### WHAT YOU WILL DO
Check each line of the records for "binding"; collect those that have it.

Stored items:
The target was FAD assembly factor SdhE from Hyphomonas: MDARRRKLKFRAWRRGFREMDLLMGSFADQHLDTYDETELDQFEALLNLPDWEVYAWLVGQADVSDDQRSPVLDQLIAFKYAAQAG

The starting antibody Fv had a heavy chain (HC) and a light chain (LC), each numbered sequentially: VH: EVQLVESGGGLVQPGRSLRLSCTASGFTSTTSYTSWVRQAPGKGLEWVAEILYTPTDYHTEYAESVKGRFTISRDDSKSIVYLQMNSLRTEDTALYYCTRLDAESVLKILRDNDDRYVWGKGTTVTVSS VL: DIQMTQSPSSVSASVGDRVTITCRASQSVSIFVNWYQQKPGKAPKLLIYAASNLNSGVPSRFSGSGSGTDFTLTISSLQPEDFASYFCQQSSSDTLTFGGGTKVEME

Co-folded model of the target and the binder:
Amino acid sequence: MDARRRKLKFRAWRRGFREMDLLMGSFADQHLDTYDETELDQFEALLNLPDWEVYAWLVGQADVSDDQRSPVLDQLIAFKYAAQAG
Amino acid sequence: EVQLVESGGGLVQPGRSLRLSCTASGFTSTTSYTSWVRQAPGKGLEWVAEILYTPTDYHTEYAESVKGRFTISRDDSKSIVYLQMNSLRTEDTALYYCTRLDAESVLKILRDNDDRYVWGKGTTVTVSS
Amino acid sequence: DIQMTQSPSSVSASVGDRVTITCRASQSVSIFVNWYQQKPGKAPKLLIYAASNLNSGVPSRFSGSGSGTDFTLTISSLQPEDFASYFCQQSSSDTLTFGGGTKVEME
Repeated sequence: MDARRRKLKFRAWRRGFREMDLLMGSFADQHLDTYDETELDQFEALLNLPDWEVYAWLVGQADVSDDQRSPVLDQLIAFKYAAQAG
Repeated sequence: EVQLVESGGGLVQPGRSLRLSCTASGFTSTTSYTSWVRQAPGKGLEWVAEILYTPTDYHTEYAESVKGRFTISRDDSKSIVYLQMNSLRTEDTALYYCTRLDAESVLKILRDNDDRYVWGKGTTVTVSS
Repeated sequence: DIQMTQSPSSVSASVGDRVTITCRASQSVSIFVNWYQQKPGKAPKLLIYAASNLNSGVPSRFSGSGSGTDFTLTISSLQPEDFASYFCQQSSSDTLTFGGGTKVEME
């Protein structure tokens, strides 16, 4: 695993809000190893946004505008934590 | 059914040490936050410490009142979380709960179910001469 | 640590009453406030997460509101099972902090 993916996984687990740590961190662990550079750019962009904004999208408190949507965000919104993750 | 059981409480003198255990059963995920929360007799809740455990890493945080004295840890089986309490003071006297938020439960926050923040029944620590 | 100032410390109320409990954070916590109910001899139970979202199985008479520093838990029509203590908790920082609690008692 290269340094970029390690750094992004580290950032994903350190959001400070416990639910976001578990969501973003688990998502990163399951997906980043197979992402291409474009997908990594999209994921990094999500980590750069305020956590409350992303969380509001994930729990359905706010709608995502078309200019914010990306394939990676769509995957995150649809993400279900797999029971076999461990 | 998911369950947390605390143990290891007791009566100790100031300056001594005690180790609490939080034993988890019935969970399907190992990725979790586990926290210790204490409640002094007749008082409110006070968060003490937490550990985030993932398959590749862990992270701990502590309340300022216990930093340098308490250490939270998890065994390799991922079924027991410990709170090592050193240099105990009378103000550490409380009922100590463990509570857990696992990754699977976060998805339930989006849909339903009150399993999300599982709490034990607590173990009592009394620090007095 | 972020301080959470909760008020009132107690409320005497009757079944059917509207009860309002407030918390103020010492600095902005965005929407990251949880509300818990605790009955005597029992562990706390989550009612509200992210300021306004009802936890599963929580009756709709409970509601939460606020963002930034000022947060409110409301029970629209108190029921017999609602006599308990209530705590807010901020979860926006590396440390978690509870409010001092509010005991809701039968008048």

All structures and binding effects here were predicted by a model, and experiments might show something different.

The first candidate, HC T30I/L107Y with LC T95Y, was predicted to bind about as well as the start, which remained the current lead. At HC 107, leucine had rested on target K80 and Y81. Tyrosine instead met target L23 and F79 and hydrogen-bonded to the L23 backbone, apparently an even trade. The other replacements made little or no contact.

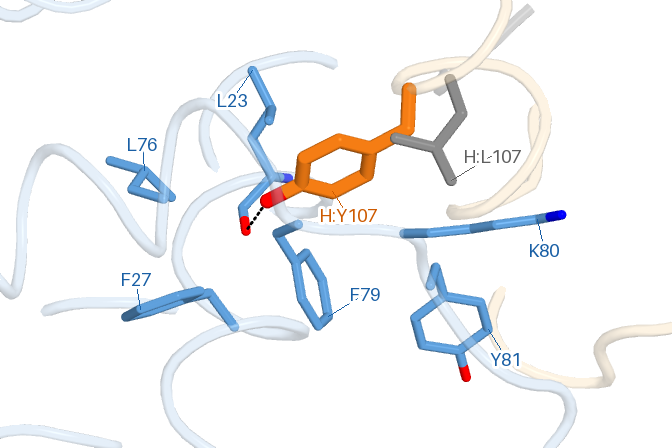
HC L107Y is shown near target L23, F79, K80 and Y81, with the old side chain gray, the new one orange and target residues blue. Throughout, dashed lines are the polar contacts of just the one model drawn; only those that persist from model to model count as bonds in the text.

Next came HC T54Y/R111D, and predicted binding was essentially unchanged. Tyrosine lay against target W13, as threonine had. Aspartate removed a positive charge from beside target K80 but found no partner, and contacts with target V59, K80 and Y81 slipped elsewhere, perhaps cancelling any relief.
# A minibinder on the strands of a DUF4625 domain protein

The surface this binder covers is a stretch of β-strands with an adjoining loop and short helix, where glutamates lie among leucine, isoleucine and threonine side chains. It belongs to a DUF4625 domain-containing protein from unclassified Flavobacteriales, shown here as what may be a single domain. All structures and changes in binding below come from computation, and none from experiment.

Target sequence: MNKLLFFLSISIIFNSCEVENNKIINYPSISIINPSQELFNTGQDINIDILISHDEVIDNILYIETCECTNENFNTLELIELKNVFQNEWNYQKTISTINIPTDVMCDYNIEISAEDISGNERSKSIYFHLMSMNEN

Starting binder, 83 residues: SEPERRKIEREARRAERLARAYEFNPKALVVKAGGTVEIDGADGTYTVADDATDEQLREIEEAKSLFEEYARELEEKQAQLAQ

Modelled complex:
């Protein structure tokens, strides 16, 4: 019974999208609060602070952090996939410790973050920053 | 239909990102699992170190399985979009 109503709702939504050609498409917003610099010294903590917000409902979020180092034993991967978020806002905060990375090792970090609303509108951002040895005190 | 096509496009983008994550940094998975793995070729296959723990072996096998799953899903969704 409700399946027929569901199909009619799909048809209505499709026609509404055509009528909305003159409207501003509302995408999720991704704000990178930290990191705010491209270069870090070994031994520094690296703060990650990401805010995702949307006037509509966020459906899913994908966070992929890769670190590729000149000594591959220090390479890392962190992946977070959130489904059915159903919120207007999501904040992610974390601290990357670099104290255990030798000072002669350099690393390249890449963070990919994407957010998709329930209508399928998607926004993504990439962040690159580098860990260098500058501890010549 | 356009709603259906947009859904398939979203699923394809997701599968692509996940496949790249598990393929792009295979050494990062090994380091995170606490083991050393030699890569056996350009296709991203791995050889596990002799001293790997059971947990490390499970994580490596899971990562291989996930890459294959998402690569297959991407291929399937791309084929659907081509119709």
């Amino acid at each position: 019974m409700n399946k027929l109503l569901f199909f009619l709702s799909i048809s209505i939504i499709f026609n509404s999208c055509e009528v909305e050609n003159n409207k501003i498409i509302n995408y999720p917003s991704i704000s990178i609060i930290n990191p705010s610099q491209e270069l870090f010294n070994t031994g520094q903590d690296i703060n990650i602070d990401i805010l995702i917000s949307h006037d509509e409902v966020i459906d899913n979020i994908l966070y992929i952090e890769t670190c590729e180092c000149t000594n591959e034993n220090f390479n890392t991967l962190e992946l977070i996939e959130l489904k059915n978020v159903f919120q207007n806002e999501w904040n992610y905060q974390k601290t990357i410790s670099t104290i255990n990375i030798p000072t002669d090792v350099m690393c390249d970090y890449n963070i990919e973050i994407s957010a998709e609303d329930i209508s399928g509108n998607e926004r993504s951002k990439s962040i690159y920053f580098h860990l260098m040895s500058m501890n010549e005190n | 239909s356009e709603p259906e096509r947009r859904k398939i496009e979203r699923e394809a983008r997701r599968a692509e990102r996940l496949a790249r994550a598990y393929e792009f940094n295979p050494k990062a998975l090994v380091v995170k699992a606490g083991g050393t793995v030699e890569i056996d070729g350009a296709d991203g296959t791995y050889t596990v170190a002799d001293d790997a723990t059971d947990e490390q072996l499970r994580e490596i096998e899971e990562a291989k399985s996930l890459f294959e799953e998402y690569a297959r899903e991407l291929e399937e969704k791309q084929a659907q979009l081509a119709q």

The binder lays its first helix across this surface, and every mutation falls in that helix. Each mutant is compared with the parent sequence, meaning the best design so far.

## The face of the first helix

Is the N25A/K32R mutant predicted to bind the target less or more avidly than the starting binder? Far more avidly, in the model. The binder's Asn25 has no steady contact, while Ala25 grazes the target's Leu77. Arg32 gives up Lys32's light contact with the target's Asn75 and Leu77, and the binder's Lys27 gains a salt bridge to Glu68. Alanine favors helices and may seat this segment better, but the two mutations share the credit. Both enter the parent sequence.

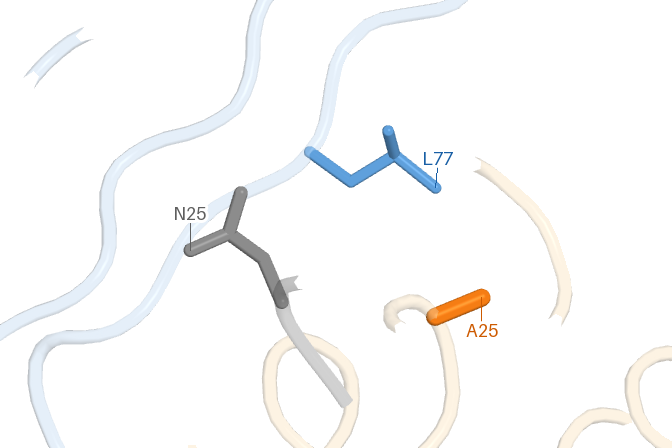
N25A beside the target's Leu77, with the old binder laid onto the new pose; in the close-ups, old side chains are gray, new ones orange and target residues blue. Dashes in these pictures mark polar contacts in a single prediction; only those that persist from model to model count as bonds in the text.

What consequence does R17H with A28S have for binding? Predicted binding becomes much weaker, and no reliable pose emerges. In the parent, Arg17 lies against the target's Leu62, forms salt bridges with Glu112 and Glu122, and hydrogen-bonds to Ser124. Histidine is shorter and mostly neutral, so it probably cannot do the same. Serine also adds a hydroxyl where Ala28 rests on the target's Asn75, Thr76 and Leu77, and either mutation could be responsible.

### RESULT
All structures and binding effects here were predicted by a model, and experiments might show something different.
Next came HC T54Y/R111D, and predicted binding was essentially unchanged. Tyrosine lay against target W13, as threonine had. Aspartate removed a positive charge from beside target K80 but found no partner, and contacts with target V59, K80 and Y81 slipped elsewhere, perhaps cancelling any relief.
The surface this binder covers is a stretch of β-strands with an adjoining loop and short helix, where glutamates lie among leucine, isoleucine and threonine side chains. It belongs to a DUF4625 domain-containing protein from unclassified Flavobacteriales, shown here as what may be a single domain. All structures and changes in binding below come from computation, and none from experiment.
What consequence does R17H with A28S have for binding? Predicted binding becomes much weaker, and no reliable pose emerges. In the parent, Arg17 lies against the target's Leu62, forms salt bridges with Glu112 and Glu122, and hydrogen-bonds to Ser124. Histidine is shorter and mostly neutral, so it probably cannot do the same. Serine also adds a hydroxyl where Ala28 rests on the target's Asn75, Thr76 and Leu77, and either mutation could be responsible.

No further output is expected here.